Beer has always seemed to overcome handicaps which slowed down the industries continued growth. Crafts and their creativity came to beers rescue at the right time. We have all seen the results which continue even today however two key models continue on regardless of all the issues.
One is ABIs continued and unrelenting model, which has resulted in ABI losing over 10 million bbls. Industry rags have written once again about this and now more pressure is on AB wholesalers for volume. ABs volume loss is being blamed on the wholesalers. If that was the case, maybe InBev should consider who, originally, built AB into the leader in our industry? My money is on the wholesalers.
Secondly, applications for new breweries seem to have slowed somewhat but label approval is increasing. This trend is not changing continuing the pressure on wholesalers and retailers. Chain real estate has been a premium for some time and continues to be so. Wholesalers are pushing back on venders as new products and packages present logistic and warehousing problems plus the issue of out of date product which is killing brands.
ABI is not going to change their business model any more than the craft industry will reduce the new number of new products and packages. So the question is what is next for the industry?
Local is the new model. Even the chains focus now on quality local products first if they have a flavor or brand that is popular. The on premise is even more local. This is a recent trend that also seems to have staying power and should continue to be that way.

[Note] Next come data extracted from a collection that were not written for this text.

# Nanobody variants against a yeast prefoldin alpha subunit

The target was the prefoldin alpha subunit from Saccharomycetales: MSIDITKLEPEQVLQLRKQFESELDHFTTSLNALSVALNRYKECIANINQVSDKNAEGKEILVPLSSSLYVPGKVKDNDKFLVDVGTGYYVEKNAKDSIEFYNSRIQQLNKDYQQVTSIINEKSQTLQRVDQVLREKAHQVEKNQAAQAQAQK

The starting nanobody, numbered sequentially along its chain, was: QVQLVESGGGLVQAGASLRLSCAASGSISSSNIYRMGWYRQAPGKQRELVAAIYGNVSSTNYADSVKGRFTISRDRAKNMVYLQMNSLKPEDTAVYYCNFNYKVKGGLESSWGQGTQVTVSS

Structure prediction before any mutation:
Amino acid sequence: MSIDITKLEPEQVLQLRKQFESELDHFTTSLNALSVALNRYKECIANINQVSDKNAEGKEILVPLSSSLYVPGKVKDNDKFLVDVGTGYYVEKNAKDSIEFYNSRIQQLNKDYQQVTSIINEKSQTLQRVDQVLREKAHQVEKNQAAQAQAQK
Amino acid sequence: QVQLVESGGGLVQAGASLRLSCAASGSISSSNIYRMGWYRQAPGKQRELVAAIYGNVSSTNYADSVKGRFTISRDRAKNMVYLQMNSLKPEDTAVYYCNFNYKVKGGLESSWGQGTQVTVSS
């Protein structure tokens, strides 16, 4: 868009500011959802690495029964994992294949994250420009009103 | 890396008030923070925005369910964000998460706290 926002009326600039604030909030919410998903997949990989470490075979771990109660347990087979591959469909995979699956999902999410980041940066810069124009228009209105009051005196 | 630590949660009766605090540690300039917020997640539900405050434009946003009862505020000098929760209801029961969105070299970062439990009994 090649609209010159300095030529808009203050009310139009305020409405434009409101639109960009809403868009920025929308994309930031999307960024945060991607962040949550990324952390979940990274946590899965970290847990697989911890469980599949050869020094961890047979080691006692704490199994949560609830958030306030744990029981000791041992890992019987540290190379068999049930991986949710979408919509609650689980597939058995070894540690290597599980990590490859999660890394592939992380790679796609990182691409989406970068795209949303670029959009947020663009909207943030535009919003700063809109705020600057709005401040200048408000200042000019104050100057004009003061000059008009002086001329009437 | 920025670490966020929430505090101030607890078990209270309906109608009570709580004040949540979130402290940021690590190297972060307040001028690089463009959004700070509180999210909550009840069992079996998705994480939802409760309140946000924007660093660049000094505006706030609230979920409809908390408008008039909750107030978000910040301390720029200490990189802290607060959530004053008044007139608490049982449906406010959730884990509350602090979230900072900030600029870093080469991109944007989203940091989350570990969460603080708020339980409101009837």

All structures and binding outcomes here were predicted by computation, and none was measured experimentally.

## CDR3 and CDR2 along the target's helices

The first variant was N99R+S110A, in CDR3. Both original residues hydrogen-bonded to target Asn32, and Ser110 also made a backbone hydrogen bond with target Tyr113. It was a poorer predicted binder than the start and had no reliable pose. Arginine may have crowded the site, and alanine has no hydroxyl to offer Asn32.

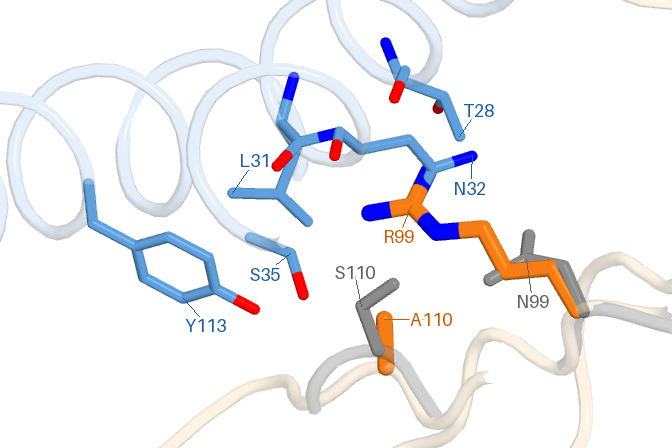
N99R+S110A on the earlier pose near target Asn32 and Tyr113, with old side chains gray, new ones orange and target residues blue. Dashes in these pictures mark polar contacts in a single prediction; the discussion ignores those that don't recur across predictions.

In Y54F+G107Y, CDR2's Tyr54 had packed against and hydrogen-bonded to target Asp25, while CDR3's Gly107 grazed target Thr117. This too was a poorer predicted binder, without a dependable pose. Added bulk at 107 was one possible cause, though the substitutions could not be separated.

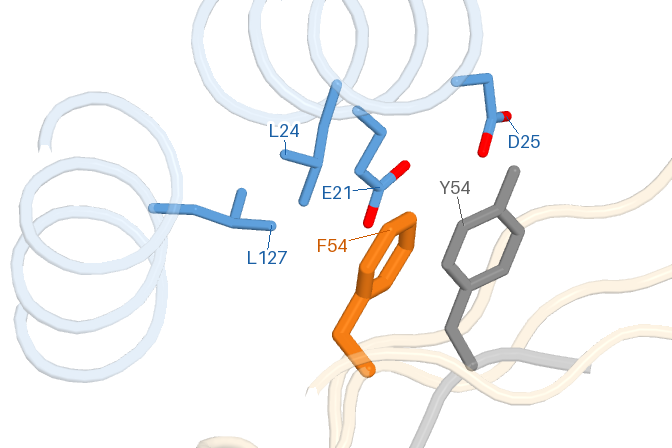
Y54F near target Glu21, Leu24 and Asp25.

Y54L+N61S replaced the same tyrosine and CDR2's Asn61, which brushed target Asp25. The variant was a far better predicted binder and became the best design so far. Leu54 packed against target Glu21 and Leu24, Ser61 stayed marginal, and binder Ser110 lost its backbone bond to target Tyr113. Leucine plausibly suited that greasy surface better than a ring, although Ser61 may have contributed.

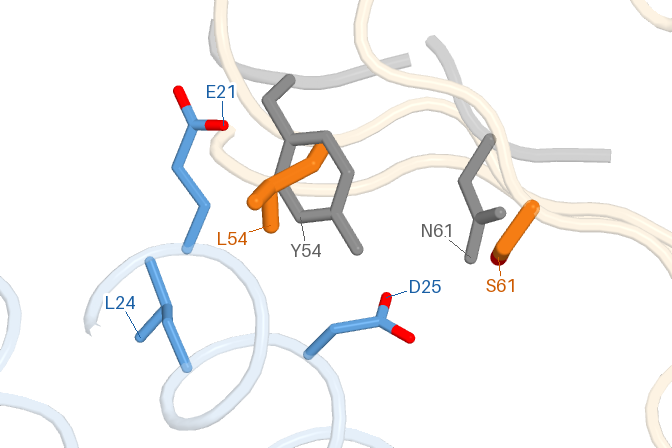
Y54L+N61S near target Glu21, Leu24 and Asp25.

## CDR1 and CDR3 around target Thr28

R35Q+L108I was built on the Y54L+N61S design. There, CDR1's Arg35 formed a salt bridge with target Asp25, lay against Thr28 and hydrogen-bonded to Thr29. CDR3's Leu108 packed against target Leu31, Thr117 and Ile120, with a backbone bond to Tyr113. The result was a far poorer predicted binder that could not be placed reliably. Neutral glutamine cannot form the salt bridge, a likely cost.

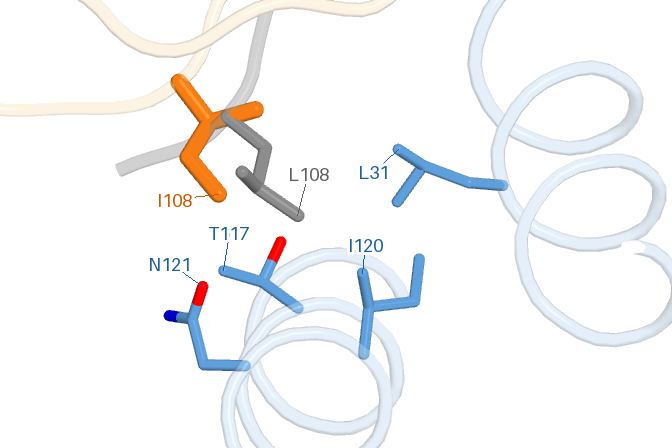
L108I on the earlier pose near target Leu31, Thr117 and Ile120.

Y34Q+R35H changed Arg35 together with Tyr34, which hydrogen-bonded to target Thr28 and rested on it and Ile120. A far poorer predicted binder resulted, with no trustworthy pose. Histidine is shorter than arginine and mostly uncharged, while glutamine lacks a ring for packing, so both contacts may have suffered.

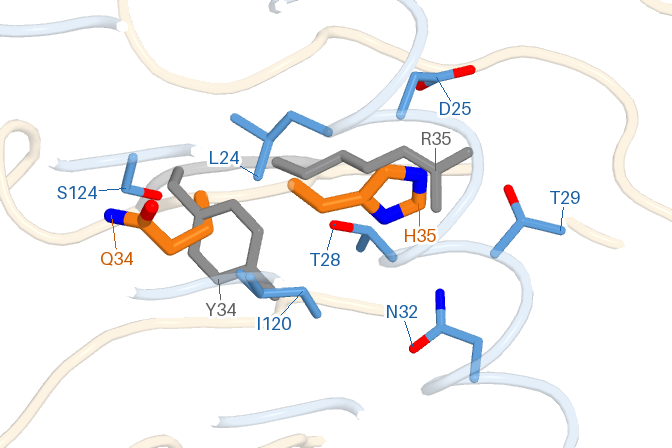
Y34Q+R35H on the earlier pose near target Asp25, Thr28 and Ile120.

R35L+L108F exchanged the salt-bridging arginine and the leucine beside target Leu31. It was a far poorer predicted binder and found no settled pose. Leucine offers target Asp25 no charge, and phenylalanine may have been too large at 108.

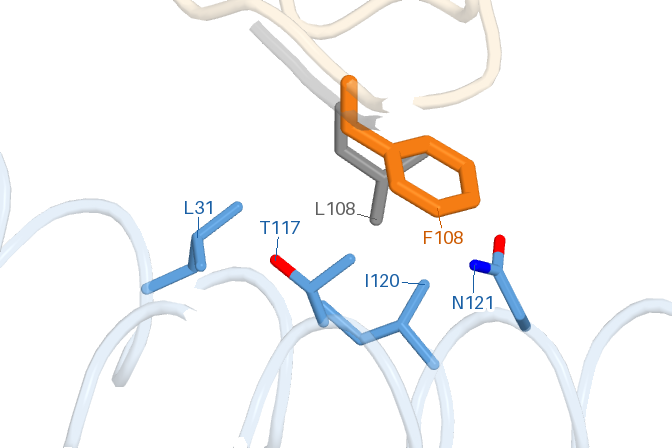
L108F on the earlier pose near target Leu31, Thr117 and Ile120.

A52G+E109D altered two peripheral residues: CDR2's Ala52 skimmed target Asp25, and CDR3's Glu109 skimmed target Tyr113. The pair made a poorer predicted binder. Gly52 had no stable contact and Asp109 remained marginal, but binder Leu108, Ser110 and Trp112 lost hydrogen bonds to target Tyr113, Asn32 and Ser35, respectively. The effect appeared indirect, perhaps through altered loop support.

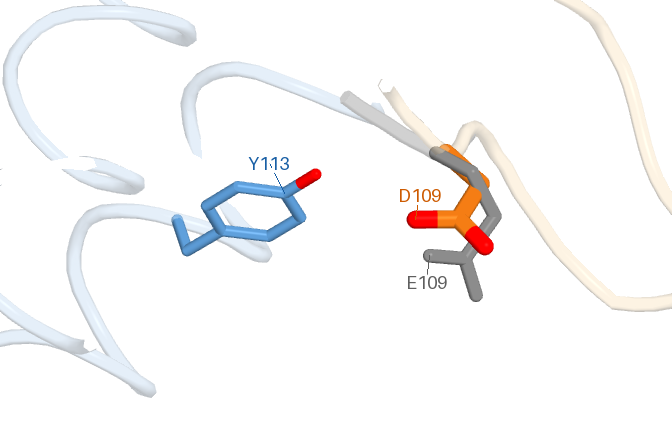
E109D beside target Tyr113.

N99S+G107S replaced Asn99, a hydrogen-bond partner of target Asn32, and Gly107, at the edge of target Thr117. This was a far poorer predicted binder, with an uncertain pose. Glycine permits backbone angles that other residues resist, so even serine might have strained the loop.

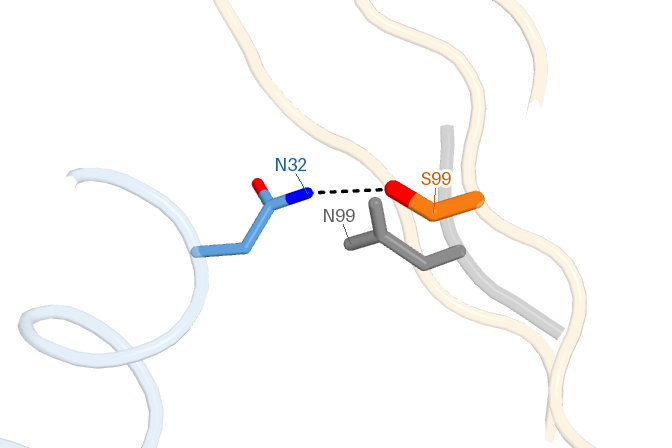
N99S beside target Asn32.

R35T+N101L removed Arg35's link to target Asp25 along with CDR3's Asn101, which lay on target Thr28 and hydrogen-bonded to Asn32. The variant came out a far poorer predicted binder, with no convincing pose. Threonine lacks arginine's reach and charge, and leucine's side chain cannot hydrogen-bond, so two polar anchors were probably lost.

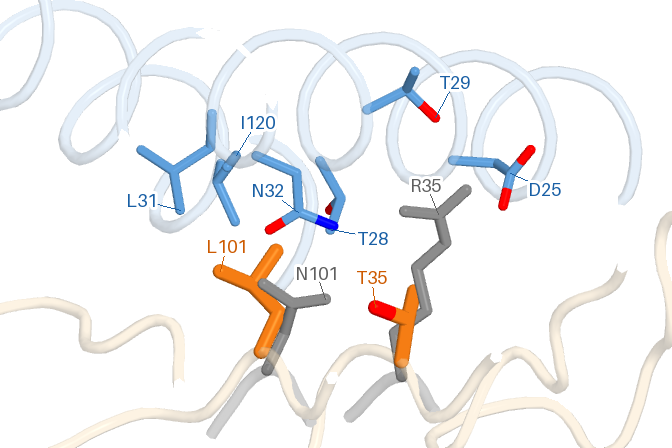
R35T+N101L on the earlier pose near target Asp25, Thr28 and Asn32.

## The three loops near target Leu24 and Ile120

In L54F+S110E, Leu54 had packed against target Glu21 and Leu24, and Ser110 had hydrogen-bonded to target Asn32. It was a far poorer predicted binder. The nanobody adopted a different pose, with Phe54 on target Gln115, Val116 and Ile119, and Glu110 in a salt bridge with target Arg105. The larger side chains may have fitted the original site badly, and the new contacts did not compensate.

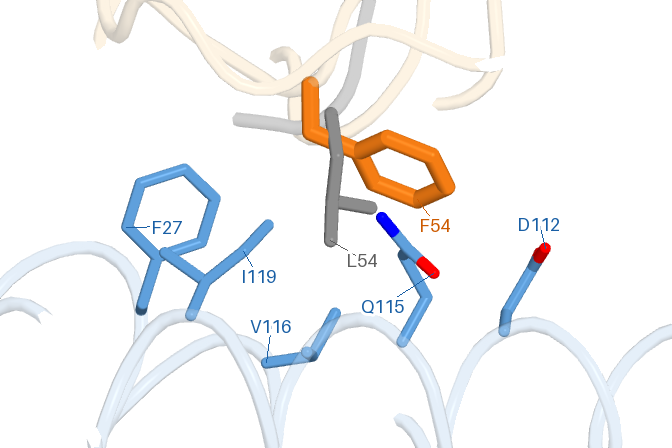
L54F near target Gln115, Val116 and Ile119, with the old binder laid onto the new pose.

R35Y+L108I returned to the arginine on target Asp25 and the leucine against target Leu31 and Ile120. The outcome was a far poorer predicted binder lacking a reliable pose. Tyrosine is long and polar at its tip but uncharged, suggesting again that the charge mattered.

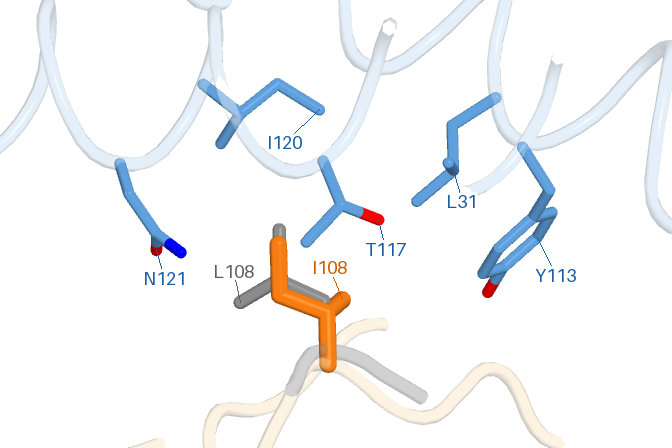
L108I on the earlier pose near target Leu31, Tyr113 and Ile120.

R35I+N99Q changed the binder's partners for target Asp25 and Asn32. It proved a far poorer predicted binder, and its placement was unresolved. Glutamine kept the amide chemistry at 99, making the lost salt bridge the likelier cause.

Just when it looks like the industry has hit a wall, along comes something unusual and very unique. Walking into a Portland sports bar this past weekend, hanging on the wall was a sign, now serving Not Your Father’s Root beer. This new product is the talk of the industry and is on fire. The beer, at 5.9% ABV, tastes just like old fashioned root beer; in fact the bartender said some customers like this beer over ice cream for an adult root beer float. Now did anyone see this coming?
It will be interesting to watch how this brand and flavor does in the coming year. With a caloric count of 371 per 12 ounce bottle and 31 carbs, it is a sweet tasting product. Will it become a category on its own? Regardless, it is new, it is different, it is exciting and it is creating new customers. It is also a product with nice margins.
With products like NYFRB it makes business models like ABIs and the wave of new SKUs, manageable. Remember that the term status quo is Latin for “the mess we are in!”